As can be seen from Table 4, the use of the surfactants and copolymer systems of the present invention, compared to conventional acrylate homopolymers or copolymers of the present invention when conventional surfactants are utilized, A significant improvement was obtained.

While in accordance with the patent statutes the best mode and preferred embodiment has been set forth, the scope of the invention is not limited thereto, but rather by the scope of the appended claims.

 ─────────────────────────────────────────────────── ─── Continuation of the front page (72) Inventor Vincent M. Lassisi United States 44685 Uniontown Sunnyview Drive, Ohio 4394 (56) References JP 58-108032 (JP, A) JP 60-238312 (JP, A) JP 54-37626 (JP, B2)

Claims (5)

[Claims] 1. A formula of 90 to 99.8% by weight.
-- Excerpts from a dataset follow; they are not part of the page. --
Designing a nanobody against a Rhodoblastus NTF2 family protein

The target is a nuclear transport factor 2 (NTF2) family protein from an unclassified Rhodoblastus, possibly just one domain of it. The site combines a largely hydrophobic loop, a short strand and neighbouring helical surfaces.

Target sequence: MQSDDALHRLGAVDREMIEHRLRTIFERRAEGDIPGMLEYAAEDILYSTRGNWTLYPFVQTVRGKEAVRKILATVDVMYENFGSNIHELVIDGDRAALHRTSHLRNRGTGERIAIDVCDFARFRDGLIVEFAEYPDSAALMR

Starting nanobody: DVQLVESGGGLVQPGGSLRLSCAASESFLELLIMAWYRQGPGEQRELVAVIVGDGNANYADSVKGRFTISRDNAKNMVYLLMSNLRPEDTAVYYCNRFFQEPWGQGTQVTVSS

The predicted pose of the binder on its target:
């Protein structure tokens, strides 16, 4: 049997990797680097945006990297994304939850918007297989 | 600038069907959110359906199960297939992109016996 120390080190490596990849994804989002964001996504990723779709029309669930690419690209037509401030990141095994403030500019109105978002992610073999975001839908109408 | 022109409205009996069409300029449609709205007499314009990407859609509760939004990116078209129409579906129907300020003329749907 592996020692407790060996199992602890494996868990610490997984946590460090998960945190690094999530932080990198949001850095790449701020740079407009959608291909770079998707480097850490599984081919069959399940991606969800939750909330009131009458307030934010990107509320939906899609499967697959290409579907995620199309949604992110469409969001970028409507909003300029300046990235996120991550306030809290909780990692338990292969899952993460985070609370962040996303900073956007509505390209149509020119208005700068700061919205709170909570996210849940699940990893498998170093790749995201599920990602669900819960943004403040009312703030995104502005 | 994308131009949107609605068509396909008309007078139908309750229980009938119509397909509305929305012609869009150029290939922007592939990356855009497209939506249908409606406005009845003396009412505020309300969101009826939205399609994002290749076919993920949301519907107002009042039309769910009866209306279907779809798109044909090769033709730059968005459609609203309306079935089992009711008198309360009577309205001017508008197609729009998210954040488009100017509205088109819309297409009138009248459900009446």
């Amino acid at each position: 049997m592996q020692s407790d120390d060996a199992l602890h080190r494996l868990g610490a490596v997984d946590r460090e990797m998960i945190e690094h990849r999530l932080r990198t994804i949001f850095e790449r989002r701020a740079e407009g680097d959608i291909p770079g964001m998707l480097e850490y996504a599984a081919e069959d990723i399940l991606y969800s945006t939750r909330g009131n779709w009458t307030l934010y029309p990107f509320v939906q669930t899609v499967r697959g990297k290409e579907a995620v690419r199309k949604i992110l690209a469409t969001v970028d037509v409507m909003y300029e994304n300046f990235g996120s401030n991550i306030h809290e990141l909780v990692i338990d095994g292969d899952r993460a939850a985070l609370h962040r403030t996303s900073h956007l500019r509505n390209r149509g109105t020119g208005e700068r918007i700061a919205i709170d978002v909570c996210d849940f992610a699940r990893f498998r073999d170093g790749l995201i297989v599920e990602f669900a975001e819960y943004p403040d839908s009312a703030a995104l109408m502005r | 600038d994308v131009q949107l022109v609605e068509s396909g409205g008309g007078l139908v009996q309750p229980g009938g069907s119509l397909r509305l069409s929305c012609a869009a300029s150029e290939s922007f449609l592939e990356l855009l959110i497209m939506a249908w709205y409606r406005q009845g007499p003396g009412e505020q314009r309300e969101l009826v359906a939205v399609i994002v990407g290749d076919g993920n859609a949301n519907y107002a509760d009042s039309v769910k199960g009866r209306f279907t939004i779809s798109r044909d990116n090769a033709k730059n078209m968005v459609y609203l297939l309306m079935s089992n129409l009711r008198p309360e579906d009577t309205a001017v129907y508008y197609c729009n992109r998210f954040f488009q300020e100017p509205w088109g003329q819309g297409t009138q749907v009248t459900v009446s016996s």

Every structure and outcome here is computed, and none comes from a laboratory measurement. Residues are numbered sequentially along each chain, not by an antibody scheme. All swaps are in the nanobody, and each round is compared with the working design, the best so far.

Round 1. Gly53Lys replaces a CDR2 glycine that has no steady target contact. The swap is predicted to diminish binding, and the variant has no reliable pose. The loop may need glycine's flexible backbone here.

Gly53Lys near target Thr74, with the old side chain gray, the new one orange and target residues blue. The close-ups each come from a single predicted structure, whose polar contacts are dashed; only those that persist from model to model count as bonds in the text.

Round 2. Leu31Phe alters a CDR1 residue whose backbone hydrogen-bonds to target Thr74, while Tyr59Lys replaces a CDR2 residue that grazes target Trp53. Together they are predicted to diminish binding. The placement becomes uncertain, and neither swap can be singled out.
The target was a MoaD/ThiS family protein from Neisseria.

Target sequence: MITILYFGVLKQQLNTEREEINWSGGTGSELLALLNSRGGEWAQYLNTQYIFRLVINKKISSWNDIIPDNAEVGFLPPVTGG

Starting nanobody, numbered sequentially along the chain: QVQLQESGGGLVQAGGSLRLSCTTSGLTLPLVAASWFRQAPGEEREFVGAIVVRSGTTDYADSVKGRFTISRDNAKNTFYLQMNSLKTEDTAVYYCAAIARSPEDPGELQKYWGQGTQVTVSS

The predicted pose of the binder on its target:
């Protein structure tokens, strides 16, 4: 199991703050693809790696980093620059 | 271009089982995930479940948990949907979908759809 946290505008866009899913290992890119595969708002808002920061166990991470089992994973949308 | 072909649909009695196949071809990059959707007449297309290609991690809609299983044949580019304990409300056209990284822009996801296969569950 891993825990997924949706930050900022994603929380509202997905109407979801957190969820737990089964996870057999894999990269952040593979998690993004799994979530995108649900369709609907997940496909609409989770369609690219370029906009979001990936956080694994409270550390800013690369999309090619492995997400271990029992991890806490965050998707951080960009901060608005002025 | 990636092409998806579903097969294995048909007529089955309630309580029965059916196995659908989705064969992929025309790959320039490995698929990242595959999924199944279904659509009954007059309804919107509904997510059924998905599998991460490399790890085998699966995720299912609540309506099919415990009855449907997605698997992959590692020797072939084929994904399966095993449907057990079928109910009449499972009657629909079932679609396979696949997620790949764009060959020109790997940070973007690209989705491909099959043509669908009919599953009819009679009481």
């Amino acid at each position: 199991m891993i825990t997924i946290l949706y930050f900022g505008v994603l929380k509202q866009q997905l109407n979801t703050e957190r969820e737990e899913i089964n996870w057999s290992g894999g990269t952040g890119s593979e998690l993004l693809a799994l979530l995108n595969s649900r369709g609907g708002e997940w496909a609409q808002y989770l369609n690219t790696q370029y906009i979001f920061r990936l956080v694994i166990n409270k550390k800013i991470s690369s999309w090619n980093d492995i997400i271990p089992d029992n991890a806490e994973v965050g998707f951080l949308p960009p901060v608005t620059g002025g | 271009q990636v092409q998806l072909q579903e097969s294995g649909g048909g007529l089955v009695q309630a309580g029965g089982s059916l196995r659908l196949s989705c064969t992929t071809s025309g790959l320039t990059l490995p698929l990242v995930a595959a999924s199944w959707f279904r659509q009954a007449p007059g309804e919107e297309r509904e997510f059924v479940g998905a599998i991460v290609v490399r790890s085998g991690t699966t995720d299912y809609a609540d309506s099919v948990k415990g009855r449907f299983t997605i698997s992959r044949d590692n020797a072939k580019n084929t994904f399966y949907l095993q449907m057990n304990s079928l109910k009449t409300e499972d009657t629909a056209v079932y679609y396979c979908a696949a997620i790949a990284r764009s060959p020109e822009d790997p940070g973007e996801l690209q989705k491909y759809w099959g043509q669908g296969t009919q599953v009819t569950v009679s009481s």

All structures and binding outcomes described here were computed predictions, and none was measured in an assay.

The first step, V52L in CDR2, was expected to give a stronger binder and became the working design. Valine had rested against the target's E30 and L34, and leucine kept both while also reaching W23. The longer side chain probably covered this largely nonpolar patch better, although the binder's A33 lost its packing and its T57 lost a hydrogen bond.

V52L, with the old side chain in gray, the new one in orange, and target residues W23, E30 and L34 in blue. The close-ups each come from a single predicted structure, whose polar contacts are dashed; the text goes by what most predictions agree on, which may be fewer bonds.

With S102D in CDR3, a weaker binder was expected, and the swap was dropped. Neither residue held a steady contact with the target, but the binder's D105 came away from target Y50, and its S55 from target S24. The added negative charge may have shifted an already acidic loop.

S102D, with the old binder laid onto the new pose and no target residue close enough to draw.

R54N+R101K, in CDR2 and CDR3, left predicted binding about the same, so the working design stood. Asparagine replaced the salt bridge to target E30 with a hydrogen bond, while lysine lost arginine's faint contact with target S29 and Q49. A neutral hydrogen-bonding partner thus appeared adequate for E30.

An acrylate monomer having [wherein R ¹ is alkyl of 1-10 carbon atoms] or its corresponding methacrylate and 0.2-10% by weight of the formula A copolymer of 2-acrylamido-2-methylpropane sulfonate (AMPS) monomers having [wherein M is an alkali metal or NH ₄ ] [Wherein R ² is alkyl of 8 to 16 carbon atoms, R ³ is 2 to 4
Alkyl of one carbon atom, and n is 3 to 50] to form a latex by emulsion polymerization in the presence of a surfactant, and the amount of the polymer is 800 to 800 per 100 parts by weight of the copolymer from the acrylate monomer and AMPS. A method of making a magnet, comprising adding 1200 parts by weight of magnetic particles to the latex to form coated magnetic particles and solidifying the coated magnetic particles as a precipitated magnetic composition. 2. The method according to claim 1, wherein the surfactant is present in an amount of 1.5 to 3.0 parts by weight per 100 parts by weight of the copolymer. 3. R ² is alkyl of 8, 9 or 12 carbon atoms, R ³ is ethylene or propylene and n is 3 to.
The method of claim 2 which is 30. 4. The method according to claim 2, wherein the magnetic particles are added in an amount of 900 to 1200 parts by weight. 5. The method of claim 4 wherein R'is alkyl of 2 to 4 carbon atoms and M is sodium.